81.              The key fact, in my view, in considering whether there is a stateable issue as to the beneficial ownership in the 20% shareholding registered in the name of the Deceased is vested in the estate, is the action of the late Daniel Dooley in instructing his solicitors that the interim distribution in respect of this shareholding formed part of the estate of the Deceased. It is not clear why Mr. Dooley would have done that if he had believed that the aggregate 25% shareholding which he and his wife enjoyed was held by them as joint tenants. While the evidence before me is completely insufficient for me to conclude that the parties had somehow resiled from the declaration that this shareholding was held jointly, and there may be some other explanation for why Daniel Dooley acknowledged the estate's entitlement to it, this is a matter which I think does require further investigation.

 

Conclusion

 

82.              Notwithstanding that the action of the late Daniel Dooley may cast some doubt on the entitlement of the estate to the distribution to it of the sum of €65,890.74, I do not believe that this automatically leads to the conclusion that an order need be made pursuant to section 27(4). The Court of Appeal stressed in Dunne v. Dunne [2016] IECA 269 that the making of such an order is not done as a matter of course.

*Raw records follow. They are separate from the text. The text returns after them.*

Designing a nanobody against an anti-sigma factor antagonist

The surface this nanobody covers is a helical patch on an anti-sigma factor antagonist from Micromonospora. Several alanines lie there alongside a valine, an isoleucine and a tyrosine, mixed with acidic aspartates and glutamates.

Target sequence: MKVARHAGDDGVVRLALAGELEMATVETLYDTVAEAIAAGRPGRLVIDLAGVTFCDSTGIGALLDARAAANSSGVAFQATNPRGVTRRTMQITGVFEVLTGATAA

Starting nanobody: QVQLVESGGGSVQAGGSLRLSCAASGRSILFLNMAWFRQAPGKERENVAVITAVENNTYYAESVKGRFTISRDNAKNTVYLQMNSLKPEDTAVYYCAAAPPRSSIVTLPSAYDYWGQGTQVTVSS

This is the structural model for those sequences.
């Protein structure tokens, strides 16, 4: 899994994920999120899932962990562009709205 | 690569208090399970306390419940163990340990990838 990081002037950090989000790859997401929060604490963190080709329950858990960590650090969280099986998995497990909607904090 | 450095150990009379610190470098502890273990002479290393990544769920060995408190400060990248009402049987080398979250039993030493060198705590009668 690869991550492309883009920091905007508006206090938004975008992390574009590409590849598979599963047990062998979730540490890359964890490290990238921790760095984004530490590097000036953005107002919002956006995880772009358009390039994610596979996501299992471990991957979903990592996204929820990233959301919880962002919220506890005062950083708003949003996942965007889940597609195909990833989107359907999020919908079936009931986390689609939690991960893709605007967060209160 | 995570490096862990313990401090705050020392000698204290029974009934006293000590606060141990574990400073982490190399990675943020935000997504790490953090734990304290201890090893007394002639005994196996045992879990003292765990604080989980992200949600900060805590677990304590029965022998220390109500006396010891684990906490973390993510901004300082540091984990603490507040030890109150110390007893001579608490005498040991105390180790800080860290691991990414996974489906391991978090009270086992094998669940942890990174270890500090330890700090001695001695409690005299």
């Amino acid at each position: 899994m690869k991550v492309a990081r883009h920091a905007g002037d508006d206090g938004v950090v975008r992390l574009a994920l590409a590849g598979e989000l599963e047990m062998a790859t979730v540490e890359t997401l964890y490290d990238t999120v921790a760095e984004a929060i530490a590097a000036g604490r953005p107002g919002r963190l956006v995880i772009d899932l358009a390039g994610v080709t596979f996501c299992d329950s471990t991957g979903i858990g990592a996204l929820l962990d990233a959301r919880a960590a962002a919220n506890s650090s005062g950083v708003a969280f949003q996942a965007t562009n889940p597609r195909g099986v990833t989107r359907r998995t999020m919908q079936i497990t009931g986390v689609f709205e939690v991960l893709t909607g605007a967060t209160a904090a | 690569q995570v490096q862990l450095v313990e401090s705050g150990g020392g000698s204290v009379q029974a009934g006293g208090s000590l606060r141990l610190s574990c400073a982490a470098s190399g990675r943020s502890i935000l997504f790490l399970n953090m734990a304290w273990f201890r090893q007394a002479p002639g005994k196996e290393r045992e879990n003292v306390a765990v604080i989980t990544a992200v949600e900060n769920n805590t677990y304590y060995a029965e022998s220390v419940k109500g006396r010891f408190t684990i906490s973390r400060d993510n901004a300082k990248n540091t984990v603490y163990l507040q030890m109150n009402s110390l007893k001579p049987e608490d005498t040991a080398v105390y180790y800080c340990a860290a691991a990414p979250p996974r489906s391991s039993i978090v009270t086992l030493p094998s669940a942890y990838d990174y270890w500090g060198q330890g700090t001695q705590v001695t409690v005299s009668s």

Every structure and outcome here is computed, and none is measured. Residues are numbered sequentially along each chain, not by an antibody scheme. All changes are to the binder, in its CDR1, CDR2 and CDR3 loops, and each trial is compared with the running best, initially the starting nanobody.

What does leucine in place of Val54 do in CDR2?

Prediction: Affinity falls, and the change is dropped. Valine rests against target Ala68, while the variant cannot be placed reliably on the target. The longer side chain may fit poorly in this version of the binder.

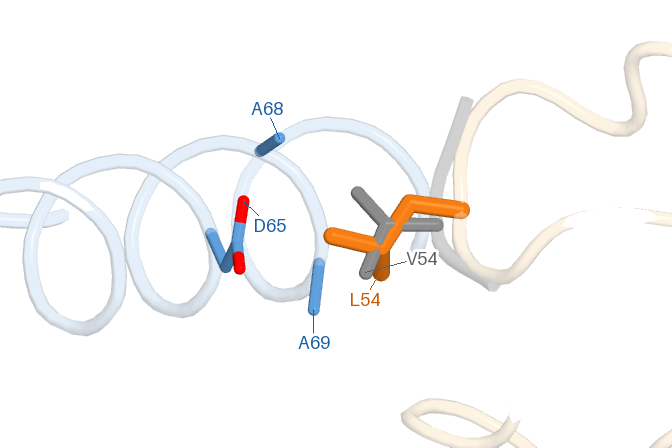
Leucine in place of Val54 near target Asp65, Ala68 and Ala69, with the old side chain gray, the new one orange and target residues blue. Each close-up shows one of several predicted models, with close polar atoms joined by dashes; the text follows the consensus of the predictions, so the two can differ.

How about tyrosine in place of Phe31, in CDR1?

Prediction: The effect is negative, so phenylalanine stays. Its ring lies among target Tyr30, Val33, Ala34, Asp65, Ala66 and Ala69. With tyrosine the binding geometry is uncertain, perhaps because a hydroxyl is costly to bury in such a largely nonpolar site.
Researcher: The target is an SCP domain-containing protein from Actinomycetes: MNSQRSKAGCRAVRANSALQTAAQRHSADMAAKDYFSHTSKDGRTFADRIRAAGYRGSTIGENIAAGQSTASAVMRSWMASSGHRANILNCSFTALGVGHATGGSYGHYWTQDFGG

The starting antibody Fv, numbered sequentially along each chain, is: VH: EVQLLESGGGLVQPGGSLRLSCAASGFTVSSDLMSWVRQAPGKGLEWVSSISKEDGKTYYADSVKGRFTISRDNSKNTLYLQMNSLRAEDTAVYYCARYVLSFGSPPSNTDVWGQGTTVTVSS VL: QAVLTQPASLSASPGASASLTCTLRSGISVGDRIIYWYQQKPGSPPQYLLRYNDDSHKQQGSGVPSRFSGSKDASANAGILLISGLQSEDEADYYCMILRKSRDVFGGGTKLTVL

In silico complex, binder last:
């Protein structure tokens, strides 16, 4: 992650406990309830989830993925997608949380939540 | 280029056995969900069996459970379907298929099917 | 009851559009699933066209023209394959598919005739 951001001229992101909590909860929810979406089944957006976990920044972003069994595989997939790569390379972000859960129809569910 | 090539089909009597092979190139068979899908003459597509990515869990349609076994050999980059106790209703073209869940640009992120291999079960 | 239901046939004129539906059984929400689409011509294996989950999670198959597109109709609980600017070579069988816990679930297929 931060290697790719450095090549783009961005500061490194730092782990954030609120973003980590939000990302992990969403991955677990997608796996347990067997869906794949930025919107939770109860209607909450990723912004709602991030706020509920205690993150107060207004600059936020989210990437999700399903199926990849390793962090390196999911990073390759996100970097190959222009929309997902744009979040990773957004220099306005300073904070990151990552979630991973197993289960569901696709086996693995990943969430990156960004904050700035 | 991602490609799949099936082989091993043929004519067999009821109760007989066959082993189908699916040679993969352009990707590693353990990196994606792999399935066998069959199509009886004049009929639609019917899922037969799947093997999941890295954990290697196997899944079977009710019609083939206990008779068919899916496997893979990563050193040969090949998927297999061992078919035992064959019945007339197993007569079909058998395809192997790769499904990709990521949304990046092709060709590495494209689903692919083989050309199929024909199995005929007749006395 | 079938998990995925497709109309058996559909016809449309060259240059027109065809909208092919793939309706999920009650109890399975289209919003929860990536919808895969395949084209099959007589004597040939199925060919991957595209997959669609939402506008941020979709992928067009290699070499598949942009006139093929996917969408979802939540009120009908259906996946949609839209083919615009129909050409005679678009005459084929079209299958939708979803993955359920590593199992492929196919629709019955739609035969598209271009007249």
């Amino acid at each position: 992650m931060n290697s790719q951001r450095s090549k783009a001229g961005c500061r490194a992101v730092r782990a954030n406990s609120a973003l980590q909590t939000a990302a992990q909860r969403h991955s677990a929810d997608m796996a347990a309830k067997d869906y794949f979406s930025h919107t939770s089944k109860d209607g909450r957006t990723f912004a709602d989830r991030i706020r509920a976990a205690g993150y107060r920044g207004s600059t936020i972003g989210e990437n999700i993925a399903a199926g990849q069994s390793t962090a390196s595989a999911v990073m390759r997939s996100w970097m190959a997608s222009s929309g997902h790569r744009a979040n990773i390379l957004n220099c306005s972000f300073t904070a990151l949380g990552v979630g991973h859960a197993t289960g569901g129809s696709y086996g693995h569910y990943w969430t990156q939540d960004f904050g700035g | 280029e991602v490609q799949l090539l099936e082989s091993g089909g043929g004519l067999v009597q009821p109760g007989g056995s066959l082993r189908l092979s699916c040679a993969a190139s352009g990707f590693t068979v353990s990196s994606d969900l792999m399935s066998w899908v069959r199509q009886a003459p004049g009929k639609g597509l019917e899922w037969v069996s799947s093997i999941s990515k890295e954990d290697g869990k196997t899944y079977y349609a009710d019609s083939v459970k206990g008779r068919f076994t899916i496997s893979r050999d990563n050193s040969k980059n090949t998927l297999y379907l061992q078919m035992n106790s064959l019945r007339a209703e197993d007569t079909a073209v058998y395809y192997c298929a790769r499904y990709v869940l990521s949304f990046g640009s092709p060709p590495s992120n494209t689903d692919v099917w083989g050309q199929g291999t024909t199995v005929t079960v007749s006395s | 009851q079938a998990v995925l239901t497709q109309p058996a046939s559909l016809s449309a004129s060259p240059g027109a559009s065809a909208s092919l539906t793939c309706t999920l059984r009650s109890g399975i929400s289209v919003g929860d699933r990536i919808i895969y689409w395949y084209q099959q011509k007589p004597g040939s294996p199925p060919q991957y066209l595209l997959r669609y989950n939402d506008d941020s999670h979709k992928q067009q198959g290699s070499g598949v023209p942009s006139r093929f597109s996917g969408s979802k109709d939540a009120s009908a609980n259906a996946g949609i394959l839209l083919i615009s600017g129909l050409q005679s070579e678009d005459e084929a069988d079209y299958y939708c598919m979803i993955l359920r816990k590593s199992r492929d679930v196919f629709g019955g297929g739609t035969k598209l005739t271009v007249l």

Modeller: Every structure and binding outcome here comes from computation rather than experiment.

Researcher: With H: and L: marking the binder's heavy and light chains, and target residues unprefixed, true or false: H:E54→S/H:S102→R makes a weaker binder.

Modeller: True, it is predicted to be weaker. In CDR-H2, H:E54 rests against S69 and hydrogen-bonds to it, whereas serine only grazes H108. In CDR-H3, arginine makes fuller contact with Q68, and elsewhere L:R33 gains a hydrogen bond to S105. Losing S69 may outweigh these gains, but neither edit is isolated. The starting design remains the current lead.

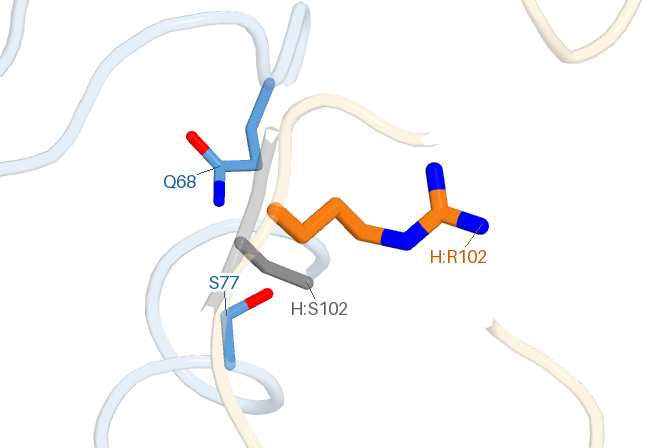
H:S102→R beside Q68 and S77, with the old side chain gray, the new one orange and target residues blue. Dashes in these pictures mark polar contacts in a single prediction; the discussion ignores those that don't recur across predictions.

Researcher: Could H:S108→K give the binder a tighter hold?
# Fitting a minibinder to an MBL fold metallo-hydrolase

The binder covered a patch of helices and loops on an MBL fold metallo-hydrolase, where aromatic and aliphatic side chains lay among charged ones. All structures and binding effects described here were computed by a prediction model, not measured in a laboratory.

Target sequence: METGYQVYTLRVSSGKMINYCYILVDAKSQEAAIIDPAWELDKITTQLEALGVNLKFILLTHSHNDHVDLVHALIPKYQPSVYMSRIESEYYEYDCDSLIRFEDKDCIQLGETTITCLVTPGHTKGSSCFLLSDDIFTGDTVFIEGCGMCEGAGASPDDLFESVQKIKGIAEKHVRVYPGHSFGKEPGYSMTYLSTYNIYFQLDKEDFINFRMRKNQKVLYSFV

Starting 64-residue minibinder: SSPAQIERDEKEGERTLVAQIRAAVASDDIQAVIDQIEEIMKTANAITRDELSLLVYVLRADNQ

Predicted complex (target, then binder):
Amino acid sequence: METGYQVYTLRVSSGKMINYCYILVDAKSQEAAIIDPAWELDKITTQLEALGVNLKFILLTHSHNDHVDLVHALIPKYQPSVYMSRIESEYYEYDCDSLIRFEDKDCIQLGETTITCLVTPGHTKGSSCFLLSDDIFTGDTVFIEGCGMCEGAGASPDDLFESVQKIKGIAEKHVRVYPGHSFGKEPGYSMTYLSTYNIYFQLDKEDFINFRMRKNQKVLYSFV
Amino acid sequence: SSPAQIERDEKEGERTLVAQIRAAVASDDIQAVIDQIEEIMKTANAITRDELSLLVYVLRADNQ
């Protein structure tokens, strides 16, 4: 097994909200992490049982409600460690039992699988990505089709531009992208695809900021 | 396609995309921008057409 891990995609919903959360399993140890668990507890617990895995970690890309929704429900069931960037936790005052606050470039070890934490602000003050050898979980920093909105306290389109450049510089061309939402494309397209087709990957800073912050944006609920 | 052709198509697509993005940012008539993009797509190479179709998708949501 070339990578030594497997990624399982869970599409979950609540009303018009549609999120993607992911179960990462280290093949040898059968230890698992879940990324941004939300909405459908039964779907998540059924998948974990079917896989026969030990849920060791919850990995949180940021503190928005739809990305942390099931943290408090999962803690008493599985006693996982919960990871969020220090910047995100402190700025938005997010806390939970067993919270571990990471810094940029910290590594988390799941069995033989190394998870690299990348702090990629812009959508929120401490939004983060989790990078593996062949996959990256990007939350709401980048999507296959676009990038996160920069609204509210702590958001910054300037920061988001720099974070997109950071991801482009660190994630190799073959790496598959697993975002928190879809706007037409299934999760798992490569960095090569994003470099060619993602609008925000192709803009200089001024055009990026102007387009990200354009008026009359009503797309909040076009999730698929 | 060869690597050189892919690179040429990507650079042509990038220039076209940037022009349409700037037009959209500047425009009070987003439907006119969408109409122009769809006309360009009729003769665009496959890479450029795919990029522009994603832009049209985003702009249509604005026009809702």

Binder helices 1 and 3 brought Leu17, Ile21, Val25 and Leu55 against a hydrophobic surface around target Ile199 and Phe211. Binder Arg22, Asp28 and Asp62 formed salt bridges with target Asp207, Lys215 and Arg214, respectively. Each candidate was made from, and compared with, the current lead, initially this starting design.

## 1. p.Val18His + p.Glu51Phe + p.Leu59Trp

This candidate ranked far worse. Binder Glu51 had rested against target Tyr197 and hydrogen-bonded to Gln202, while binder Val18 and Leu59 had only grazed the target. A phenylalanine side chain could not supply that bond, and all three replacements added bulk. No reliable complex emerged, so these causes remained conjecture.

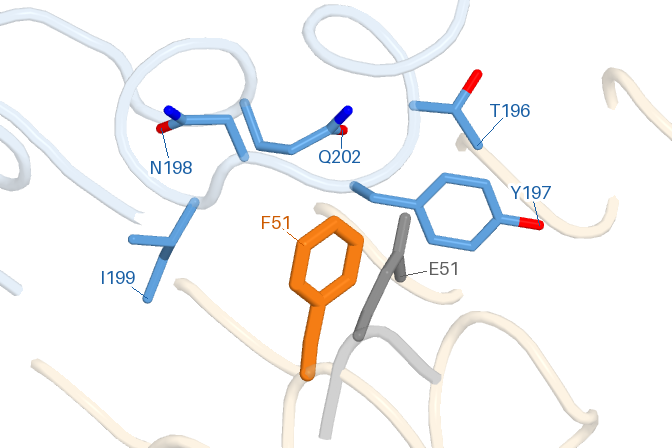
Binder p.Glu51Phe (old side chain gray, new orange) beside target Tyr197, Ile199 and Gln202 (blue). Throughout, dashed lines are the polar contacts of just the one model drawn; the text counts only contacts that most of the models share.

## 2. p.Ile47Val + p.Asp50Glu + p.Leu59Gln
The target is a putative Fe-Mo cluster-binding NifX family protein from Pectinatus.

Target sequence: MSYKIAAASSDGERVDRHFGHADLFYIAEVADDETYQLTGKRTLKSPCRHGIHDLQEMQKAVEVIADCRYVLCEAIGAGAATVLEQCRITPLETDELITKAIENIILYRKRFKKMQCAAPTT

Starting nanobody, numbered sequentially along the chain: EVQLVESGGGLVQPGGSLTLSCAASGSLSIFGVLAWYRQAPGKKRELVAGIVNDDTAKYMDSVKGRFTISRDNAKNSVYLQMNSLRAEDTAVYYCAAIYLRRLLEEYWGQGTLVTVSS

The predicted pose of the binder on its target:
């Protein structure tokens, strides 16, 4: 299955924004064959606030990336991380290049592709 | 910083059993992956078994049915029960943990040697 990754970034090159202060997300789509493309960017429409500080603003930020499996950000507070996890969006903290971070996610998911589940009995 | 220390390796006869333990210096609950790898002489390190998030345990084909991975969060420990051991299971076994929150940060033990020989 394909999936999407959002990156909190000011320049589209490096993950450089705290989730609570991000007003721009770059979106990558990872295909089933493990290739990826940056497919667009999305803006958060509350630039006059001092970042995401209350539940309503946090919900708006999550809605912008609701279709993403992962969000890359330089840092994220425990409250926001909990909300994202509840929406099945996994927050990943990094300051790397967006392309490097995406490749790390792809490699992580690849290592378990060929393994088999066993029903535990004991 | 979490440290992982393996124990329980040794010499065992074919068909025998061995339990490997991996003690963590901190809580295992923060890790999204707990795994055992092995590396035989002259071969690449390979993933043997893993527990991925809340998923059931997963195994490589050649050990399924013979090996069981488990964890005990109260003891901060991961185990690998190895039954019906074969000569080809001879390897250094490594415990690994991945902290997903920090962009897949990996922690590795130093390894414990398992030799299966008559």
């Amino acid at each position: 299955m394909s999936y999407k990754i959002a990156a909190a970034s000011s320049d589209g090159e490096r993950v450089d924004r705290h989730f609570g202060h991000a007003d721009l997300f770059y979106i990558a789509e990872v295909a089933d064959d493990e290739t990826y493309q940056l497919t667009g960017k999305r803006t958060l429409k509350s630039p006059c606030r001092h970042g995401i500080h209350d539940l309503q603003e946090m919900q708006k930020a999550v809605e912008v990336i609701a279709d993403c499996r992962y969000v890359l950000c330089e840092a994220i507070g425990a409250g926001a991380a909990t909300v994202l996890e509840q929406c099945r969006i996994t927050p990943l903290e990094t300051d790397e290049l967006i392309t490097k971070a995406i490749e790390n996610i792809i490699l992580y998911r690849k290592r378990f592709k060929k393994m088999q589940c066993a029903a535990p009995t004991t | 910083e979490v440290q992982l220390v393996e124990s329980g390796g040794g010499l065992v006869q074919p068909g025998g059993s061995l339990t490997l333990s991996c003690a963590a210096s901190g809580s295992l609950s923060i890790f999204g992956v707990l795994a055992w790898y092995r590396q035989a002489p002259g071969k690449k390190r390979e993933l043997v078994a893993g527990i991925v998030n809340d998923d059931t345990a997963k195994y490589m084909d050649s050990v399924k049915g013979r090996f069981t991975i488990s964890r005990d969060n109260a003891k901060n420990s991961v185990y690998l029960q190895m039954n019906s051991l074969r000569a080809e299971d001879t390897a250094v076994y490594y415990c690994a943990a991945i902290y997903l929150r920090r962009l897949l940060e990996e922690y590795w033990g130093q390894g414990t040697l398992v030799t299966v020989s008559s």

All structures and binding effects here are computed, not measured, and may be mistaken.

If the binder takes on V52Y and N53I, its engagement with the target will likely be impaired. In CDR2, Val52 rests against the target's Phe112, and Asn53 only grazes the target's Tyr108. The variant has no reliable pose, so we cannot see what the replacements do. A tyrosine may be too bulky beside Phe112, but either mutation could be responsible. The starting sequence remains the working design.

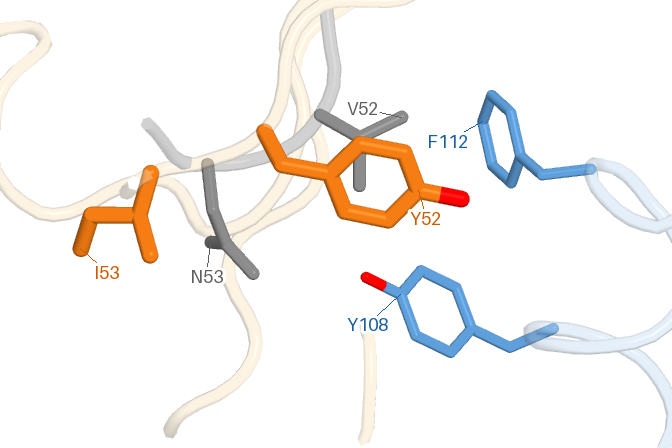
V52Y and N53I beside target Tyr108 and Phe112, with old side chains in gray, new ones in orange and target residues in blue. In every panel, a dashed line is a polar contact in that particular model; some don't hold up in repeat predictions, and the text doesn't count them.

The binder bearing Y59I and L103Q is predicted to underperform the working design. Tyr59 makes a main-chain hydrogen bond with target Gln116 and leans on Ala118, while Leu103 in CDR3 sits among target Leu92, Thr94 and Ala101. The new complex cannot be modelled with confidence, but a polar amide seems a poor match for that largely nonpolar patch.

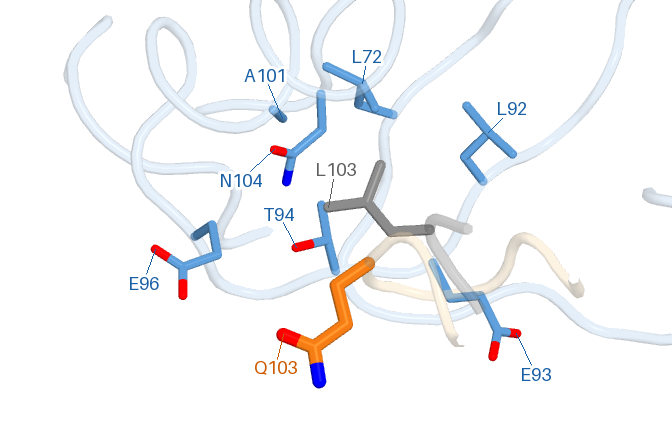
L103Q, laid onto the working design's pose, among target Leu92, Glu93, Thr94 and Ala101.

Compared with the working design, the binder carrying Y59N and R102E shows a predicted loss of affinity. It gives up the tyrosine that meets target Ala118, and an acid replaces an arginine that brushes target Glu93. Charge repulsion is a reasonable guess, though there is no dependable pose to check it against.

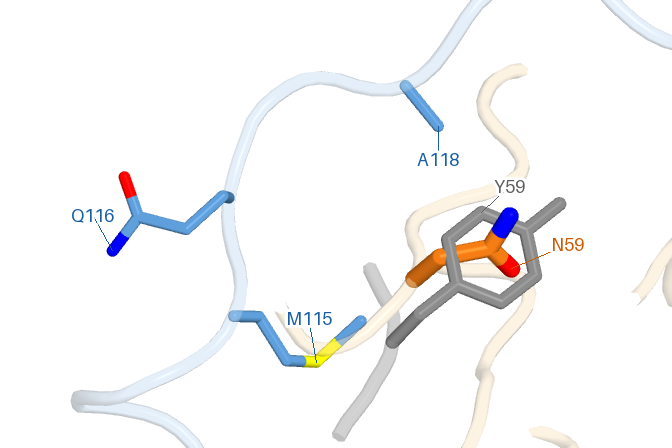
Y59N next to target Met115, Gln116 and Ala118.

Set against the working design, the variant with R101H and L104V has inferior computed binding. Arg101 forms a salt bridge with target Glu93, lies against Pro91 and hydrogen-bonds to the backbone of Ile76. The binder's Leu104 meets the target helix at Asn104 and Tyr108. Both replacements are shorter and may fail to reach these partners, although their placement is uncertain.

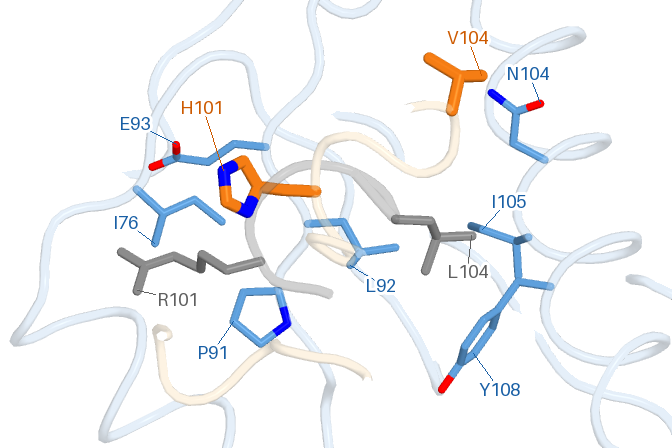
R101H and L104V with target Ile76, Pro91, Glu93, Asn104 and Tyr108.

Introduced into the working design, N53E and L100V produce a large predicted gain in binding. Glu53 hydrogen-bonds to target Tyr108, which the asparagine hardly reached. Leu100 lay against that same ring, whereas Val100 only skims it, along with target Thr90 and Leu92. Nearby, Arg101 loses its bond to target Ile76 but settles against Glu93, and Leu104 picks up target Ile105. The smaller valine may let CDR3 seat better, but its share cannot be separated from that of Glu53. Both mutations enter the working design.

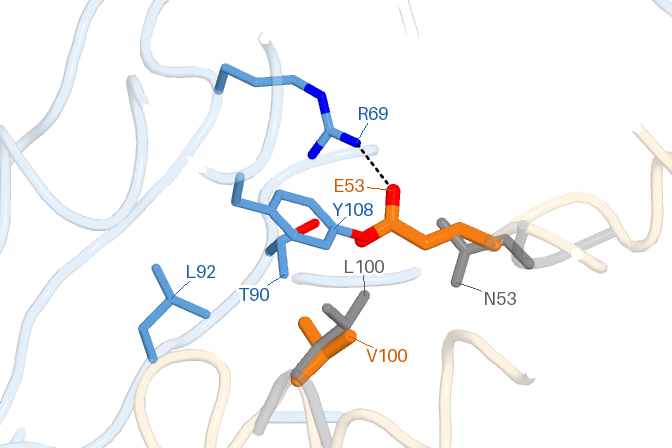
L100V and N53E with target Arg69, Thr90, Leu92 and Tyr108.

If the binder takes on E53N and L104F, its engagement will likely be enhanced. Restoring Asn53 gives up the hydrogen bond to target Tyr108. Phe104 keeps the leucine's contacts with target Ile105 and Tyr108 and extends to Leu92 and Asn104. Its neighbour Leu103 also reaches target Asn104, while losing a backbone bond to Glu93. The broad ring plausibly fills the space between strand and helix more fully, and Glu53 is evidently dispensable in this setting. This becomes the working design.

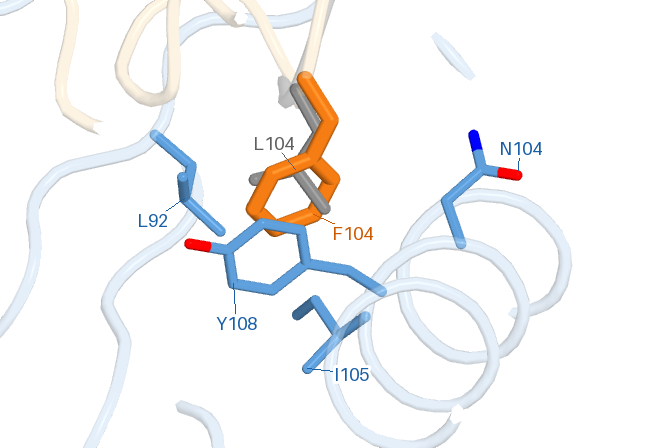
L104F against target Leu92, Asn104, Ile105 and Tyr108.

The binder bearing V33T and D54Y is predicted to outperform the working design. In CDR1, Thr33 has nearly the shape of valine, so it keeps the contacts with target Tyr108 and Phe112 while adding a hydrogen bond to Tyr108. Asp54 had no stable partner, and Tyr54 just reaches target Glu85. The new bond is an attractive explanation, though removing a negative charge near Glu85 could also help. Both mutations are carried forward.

83.              Given that I have found that Patrick and James are not the substituted executors, as I think they have assumed prior to this, it is my view that the parties should now consider who should apply for a grant pursuant to Order 79, rule 5. If they can agree that, no order is necessary. Any person agreeing to act as personal representative on foot of that rule can take their own steps to ascertain the reasons why the late Daniel Dooley appears to have stated that the estate of the Deceased was entitled to the sum distributed in respect of the 20% shareholding registered in the name of the Deceased. It is possible also that the matter could be resolved by an application for directions on this particular issue, as suggested in Dunne v. Dunne. It does not seem to me that the sum of €65,890.74 would justify the appointment of an independent person as personal representative, as such a person is likely to be entitled to remuneration, further depleting the assets of the estate.

84.              I will therefore refuse the application of the applicant as the causes of actions which she proposed are not stateable, and I will hear the parties on whether any further order should be made or whether the matter should adjourn to permit the family to agree on who should now act as legal personal representative of the Deceased.